Dans le registre des sciences naturelles, plusieurs branches d’activités sont régulièrement sollicitées :
L’anthropologie physique
L’anthropologie physique est, en archéologie, l’étude des ossements humains découverts en fouille.
Par l’observation très fine et la mensuration des restes osseux, l’anthropologue tente de déterminer le sexe et l’âge des individus étudiés. La détermination du sexe se fonde essentiellement sur des critères de robustesse et sur l’observation de certaines parties du crâne et du bassin. L’âge au décès est, quant à lui, évalué principalement par l’examen de la dentition chez les enfants et par l’observation des sutures osseuses chez les adultes. Ces diagnostics sont particulièrement difficiles pour les tombes à incinération, en raison de l’état calciné et fragmenté des ossements.

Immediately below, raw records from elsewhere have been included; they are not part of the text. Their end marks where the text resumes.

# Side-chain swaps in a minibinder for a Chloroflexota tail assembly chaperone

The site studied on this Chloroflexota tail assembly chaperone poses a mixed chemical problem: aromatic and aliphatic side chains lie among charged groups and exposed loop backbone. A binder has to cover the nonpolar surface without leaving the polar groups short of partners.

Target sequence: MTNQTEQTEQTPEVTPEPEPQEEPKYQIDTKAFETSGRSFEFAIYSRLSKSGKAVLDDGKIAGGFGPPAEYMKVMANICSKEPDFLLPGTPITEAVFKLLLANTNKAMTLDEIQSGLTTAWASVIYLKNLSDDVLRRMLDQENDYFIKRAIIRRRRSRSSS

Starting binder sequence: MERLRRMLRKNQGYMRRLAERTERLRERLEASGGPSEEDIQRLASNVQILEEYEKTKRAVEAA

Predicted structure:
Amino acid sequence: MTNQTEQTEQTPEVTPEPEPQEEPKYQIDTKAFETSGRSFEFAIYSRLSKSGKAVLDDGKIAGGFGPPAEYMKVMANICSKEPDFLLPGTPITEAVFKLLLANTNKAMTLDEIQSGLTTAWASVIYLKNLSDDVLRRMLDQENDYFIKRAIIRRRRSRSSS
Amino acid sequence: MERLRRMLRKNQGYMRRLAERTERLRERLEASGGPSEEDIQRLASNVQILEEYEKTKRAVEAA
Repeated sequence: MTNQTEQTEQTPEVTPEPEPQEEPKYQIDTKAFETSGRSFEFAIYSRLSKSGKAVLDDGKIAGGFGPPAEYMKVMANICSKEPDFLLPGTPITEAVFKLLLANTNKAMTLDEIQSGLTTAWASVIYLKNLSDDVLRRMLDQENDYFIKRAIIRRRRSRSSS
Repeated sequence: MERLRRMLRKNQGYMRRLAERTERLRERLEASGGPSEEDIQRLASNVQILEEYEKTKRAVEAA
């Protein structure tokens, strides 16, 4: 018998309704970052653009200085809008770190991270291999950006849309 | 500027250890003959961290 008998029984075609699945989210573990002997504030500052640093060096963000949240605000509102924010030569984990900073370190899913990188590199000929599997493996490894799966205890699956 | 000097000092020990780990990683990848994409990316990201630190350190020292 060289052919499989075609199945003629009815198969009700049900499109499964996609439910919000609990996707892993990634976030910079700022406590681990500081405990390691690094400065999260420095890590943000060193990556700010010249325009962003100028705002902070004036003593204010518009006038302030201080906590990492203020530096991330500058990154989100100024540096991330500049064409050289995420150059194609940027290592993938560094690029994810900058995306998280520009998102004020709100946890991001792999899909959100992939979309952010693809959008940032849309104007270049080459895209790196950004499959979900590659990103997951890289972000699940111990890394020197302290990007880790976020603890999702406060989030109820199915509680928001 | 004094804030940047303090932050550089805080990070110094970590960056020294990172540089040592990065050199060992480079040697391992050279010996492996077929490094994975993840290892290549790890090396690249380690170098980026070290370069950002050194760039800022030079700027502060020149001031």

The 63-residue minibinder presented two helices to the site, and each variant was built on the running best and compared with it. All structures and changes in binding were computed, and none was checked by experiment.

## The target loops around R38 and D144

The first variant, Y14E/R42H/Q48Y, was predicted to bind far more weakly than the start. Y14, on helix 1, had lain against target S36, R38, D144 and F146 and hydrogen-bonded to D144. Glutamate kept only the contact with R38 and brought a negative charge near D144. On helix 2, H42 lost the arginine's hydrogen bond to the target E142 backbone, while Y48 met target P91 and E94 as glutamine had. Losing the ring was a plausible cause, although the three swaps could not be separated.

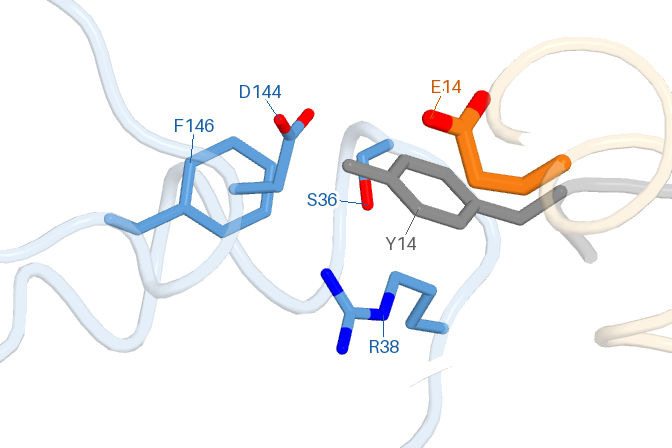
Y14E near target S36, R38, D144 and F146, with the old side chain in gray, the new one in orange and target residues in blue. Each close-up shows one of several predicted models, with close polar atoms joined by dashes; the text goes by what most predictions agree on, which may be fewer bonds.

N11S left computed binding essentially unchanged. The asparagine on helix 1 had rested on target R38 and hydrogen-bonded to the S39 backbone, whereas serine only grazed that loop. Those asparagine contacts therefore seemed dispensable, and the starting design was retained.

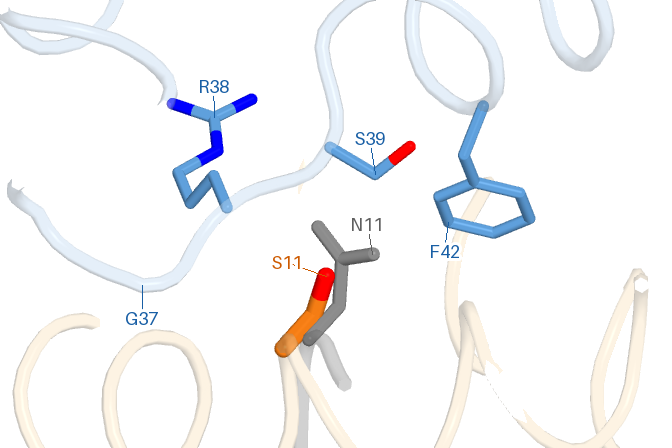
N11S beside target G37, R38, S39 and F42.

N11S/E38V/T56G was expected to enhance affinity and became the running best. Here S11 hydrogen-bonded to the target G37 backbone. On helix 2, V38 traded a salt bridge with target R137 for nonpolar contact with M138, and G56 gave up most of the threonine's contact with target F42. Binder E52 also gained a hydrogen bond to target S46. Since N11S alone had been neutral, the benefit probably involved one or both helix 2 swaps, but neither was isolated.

Ces analyses sont fondamentales dans le cadre de l’étude d’un cimetière: elles permettent par exemple d’évaluer l’espérance de vie à la naissance de nos ancêtres, très basse (entre 25 et 30 ans !) en raison surtout d’une importante mortalité infantile. Elles permettent également d’appréhender les conditions de vie de la population ou de mettre en lumière des différences de traitement ou de rituel funéraire en fonction des classes d’âge ou des sexes.
La paléopathologie
Spécialité complémentaire de l’anthropologie, la paléopathologie est l’étude des maladies et des traumatismes observables sur les restes humains exhumés lors des fouilles archéologiques. Dans la plupart des cas, seules sont identifiables les affections ayant laissé des séquelles sur le squelette. Il s’agit par exemple d’impacts de coups, de fractures, de lésions dentaires, d’arthroses, de troubles du développement ou de pathologies infectieuses. Si ces études ne peuvent que rarement établir la cause d’un décès, un diagnostic global établi sur une série d’individus autorise parfois des conclusions intéressantes sur le mode de vie, l’hygiène et l’alimentation de la population étudiée.
L’archéozoologie
L’archéozoologie est l’étude des ossements animaux récoltés sur les sites archéologiques. La détermination et le comptage des os fournit des indications intéressantes sur les activités économiques et les pratiques cultuelles des populations. Dans les zones d’habitation, l’examen de la faune permet d’identifier les espèces domestiquées et chassées, d’appréhender les modes d’élevage, de boucherie et de consommation. Dans les sanctuaires et les cimetières, il permet de mettre en évidence des pratiques sacrificielles et rituelles, telles que des dépôts d’offrandes carnées dans les sépultures.
L’archéobotanique
L’archéobotanique est l’étude des restes végétaux découverts en contexte archéologique. L’analyse des pollens, en général très bien conservés, et des graines, parfois préservées à l’état carbonisé ou dans des sous-sols humides, permet au botaniste de reconstituer l’environnement végétal d’un site et d’identifier les espèces cultivées et certaines denrées importées. Il lui est également possible d’établir la fonction de certains locaux ou de vestiges rencontrés lors de la fouille, en particulier des silos, des granges ou des greniers à céréales.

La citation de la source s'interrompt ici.